POLYSOMNOGRAPHY or Laboratory Sleep Study
Sleep Apnea and other Sleep disorders can not be diagnosed or treated without an accurate and recent Sleep Study. As we mentioned earlier, we will not simply make a snore appliance for a patient until we have ruled out an underlying disease. We send patients to sleep labs all over the state. Patients stay overnight in a bedroom setting to have their sleep evaluated. The patient has about 16 leads, similar to an ekg,attached to various parts of the body. Devices to measure O2 levels and body movement are also present. These tests are administered by Respiratory Therapists, Pulmomonologists , and others knowledgeable in recognizing Sleep Apnea based upon the graphs on the screen. The patients are carefully monitored throughout the night and every event is recorded. The techs then mark all the events and send this data to the Sleep MD to form a final diagnosis based upon this study and any other information related to Sleep Apnea.

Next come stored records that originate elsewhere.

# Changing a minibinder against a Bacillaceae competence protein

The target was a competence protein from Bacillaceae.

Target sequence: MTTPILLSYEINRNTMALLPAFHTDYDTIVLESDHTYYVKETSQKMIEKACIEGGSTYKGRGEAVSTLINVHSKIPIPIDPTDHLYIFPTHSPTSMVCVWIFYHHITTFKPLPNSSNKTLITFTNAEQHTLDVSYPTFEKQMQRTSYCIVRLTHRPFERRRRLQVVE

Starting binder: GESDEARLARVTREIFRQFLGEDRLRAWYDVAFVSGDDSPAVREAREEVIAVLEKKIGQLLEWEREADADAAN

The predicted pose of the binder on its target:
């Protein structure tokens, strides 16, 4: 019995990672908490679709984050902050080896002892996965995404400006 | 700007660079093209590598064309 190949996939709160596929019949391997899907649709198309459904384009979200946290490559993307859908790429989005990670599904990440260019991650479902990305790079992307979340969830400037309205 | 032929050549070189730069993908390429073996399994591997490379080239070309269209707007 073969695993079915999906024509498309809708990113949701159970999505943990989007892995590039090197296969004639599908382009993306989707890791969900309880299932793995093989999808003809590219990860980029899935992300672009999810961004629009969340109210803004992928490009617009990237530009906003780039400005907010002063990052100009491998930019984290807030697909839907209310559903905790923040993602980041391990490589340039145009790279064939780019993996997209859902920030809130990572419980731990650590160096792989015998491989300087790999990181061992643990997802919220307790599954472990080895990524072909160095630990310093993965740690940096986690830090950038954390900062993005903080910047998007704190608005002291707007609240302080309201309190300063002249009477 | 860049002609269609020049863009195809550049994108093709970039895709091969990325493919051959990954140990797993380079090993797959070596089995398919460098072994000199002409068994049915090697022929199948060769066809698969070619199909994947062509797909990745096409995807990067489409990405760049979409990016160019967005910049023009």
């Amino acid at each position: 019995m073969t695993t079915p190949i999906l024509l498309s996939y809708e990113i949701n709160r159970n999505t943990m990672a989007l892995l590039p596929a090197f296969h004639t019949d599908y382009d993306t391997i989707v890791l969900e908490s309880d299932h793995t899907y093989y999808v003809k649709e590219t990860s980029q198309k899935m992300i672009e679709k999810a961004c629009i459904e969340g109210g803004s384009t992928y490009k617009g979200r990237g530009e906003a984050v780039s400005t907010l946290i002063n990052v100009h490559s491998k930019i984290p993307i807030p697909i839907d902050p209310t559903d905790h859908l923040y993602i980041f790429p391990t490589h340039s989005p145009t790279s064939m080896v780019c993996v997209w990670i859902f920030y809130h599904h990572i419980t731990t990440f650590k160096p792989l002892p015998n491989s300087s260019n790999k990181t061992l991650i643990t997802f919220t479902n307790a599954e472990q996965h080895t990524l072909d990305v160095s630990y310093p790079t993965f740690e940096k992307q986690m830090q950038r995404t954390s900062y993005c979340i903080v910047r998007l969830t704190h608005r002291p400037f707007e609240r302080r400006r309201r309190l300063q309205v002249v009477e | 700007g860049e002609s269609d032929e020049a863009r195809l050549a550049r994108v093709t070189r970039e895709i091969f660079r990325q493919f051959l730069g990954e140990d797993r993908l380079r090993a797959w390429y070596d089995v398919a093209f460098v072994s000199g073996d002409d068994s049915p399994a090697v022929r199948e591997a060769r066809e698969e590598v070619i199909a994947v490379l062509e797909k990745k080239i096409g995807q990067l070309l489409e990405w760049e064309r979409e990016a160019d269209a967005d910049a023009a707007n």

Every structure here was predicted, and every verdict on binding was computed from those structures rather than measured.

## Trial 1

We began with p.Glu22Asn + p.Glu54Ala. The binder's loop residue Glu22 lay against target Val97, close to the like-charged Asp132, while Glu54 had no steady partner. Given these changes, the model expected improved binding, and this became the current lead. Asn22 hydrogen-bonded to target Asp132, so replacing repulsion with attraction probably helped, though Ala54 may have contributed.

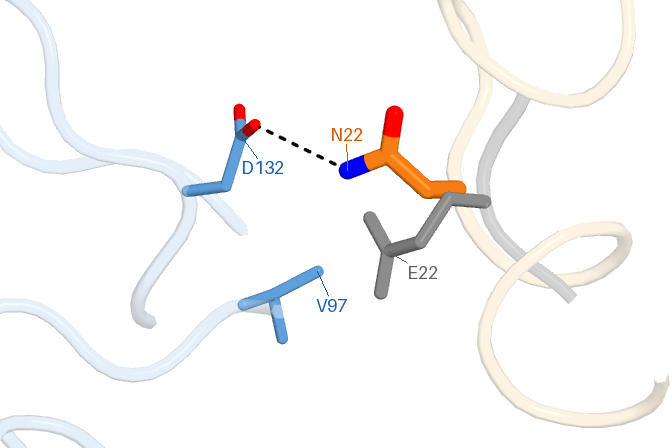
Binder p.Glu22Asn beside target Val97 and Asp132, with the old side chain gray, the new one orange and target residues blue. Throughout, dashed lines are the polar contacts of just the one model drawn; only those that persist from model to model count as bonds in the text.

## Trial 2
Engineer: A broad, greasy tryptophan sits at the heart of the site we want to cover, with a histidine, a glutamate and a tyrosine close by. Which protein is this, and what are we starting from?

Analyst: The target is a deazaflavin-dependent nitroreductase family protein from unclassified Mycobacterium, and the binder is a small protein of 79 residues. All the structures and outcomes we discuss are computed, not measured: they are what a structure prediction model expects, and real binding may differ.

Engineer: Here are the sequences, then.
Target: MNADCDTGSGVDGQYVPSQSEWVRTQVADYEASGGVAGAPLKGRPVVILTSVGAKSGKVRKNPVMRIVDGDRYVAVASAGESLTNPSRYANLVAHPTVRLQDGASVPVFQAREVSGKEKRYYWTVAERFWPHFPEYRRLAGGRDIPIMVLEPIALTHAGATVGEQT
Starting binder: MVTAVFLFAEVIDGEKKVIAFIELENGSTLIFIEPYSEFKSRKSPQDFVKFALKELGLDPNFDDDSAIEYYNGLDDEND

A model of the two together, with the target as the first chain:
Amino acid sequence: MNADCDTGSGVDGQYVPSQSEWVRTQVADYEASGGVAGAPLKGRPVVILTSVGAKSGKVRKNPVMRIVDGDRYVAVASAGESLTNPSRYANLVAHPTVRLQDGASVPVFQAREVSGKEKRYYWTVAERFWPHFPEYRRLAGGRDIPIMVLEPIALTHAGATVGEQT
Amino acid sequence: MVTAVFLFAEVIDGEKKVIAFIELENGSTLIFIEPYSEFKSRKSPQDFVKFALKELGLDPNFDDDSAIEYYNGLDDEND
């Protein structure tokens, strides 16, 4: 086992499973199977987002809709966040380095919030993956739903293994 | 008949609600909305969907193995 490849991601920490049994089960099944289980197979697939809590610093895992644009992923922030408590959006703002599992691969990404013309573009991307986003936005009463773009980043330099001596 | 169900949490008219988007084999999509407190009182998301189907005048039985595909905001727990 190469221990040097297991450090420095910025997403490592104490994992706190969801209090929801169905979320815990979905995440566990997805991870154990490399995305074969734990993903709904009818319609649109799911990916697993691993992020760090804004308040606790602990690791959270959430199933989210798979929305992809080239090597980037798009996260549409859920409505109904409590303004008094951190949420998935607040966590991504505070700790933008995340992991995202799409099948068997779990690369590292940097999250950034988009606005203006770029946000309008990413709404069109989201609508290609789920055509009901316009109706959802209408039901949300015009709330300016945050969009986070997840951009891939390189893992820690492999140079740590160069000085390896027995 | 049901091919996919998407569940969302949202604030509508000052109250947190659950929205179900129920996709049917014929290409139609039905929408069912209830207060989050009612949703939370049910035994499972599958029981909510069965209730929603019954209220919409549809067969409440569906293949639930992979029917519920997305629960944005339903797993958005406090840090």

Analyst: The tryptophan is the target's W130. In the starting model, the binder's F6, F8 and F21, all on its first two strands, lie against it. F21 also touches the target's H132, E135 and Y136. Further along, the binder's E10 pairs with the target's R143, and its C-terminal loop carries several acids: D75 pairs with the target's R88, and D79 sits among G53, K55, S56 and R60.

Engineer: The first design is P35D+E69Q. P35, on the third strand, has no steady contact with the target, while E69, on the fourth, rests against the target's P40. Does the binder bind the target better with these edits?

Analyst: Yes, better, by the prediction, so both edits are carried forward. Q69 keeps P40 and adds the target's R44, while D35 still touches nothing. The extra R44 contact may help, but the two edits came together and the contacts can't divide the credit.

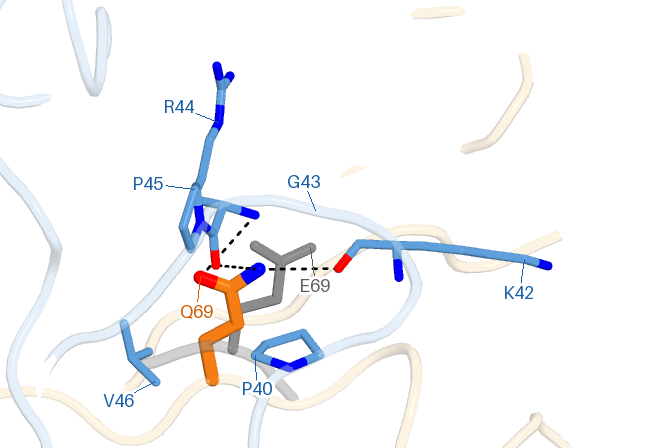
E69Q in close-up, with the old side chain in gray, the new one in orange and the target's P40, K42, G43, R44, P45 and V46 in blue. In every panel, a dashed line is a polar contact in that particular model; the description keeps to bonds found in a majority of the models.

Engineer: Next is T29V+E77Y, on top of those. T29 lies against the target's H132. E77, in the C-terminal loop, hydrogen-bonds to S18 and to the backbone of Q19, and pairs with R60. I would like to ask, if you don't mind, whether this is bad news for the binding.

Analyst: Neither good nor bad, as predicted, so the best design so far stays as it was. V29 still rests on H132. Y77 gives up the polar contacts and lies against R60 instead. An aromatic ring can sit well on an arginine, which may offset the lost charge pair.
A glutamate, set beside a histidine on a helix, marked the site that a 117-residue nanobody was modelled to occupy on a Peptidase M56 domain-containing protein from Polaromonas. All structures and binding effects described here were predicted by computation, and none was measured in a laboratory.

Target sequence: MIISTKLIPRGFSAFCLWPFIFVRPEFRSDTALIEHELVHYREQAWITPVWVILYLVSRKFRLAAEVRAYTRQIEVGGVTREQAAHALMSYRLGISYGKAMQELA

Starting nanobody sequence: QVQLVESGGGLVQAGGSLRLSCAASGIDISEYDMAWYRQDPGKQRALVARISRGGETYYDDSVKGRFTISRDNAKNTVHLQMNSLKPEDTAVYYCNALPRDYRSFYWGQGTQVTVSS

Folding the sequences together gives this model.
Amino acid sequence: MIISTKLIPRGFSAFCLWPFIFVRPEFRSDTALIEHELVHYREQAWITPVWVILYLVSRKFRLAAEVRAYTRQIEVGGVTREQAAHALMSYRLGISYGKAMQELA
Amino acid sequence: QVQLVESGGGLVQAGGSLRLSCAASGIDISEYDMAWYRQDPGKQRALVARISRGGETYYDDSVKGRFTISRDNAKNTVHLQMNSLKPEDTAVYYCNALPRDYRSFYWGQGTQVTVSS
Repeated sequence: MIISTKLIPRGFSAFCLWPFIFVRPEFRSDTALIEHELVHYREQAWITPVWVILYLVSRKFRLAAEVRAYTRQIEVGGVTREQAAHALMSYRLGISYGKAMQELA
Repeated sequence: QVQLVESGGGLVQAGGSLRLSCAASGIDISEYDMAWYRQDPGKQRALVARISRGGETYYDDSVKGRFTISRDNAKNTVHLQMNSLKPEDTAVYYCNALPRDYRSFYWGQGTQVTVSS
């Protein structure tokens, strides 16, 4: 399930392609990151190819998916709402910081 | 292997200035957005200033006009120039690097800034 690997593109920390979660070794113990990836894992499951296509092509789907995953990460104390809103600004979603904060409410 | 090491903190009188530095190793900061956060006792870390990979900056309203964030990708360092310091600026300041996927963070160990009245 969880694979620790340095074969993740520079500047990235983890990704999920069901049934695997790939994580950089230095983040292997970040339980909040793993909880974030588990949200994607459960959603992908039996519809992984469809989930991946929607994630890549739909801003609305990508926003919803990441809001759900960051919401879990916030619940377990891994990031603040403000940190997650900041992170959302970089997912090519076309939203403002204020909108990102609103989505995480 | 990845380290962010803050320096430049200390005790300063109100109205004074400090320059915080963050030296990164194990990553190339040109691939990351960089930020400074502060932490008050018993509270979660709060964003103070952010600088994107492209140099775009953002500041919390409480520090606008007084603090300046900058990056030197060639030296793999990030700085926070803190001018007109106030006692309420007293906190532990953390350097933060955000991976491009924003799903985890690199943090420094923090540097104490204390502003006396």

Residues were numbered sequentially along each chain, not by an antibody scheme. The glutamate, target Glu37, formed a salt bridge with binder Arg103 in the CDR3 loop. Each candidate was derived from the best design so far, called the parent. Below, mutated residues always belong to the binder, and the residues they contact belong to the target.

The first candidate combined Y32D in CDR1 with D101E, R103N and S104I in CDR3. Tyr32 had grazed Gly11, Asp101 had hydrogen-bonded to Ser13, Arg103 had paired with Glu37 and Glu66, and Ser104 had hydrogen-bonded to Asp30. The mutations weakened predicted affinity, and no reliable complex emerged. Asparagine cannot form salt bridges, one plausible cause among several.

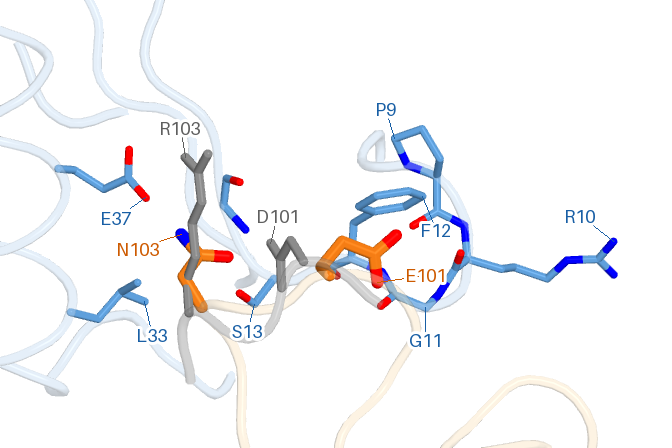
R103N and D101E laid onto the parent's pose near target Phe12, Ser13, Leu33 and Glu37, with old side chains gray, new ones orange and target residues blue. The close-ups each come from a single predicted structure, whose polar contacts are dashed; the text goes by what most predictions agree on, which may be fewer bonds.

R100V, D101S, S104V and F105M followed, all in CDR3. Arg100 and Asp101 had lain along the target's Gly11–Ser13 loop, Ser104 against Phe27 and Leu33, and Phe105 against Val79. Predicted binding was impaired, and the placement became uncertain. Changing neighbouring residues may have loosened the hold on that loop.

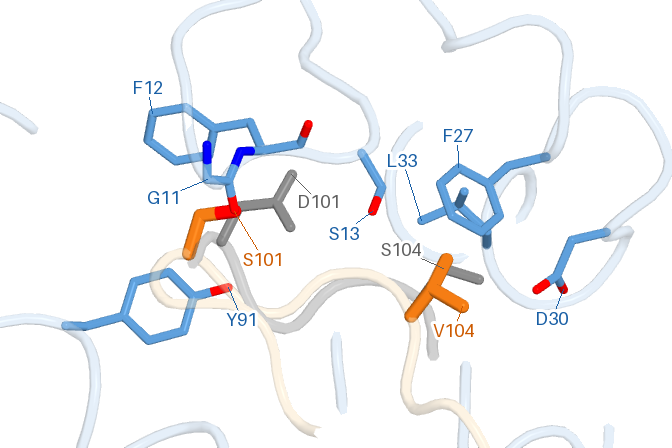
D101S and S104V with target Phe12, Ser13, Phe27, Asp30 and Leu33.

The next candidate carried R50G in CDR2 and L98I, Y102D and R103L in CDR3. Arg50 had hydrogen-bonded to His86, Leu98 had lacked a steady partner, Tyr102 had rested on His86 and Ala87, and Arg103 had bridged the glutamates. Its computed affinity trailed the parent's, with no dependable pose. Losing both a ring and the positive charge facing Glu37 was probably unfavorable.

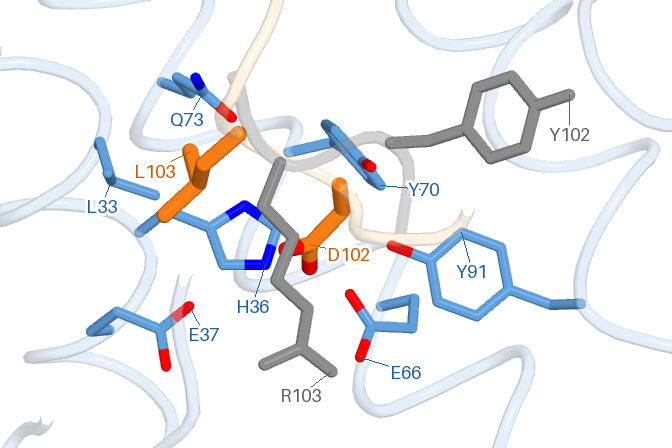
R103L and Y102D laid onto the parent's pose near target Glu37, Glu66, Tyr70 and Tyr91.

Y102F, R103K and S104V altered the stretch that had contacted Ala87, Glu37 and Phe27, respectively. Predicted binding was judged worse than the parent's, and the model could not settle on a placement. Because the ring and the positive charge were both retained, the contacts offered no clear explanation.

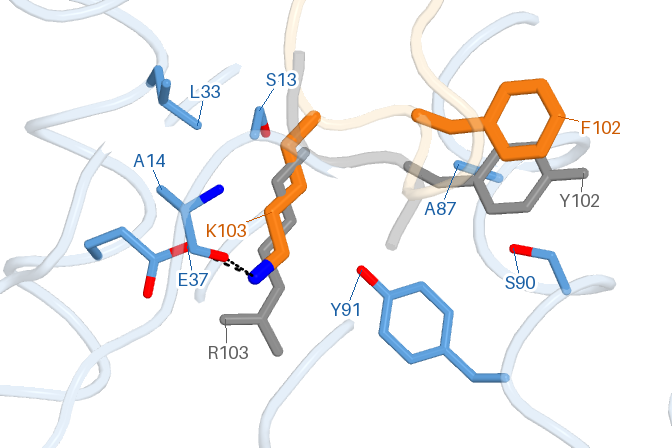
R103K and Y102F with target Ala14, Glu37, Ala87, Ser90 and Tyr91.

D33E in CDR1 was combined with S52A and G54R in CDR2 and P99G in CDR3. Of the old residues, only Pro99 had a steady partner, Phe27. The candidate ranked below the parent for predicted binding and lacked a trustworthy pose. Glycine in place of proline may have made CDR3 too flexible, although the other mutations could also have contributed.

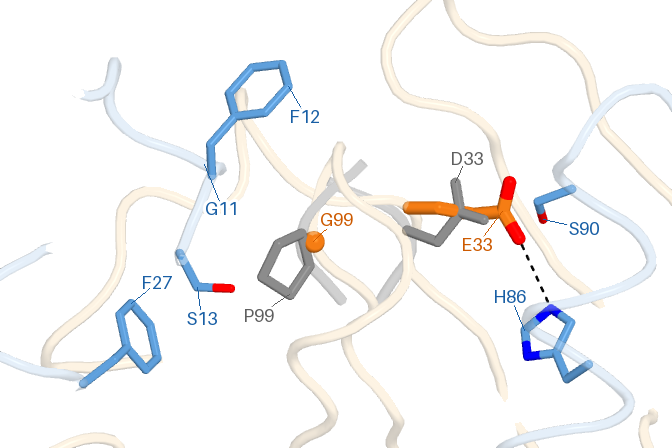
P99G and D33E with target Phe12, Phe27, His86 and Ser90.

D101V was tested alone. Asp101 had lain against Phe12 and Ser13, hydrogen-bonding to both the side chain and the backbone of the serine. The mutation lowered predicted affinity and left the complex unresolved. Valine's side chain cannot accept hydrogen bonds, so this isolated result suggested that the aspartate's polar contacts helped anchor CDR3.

Sleep studies have many uses aside from diagnosis. They can be used as a follow up to see how effective a patients treatment is. The study can be used to titrate, or adjust, a sleep apnea device for maximum performance.
Many times a patient does not wish to visit a sleep center for a study for various reasons. It may be a matter of finances, insurance reimbursement, personal choice , or other factors. In these cases a home sleep study is utilized. It consists of a headset with about half the leads and therefore half the data. The patient sleeps with the unit on in their own bed and returns it to be downloaded and read by a sleep MD. Although not as detailed as the laboratory study it has proven to be an effective tool in diagnosis of Sleep Apnea.
Once a diagnosis of Sleep Apnea has been confirmed the patient and their circle of Doctors and specialists can determine the approach to a healthier sleep.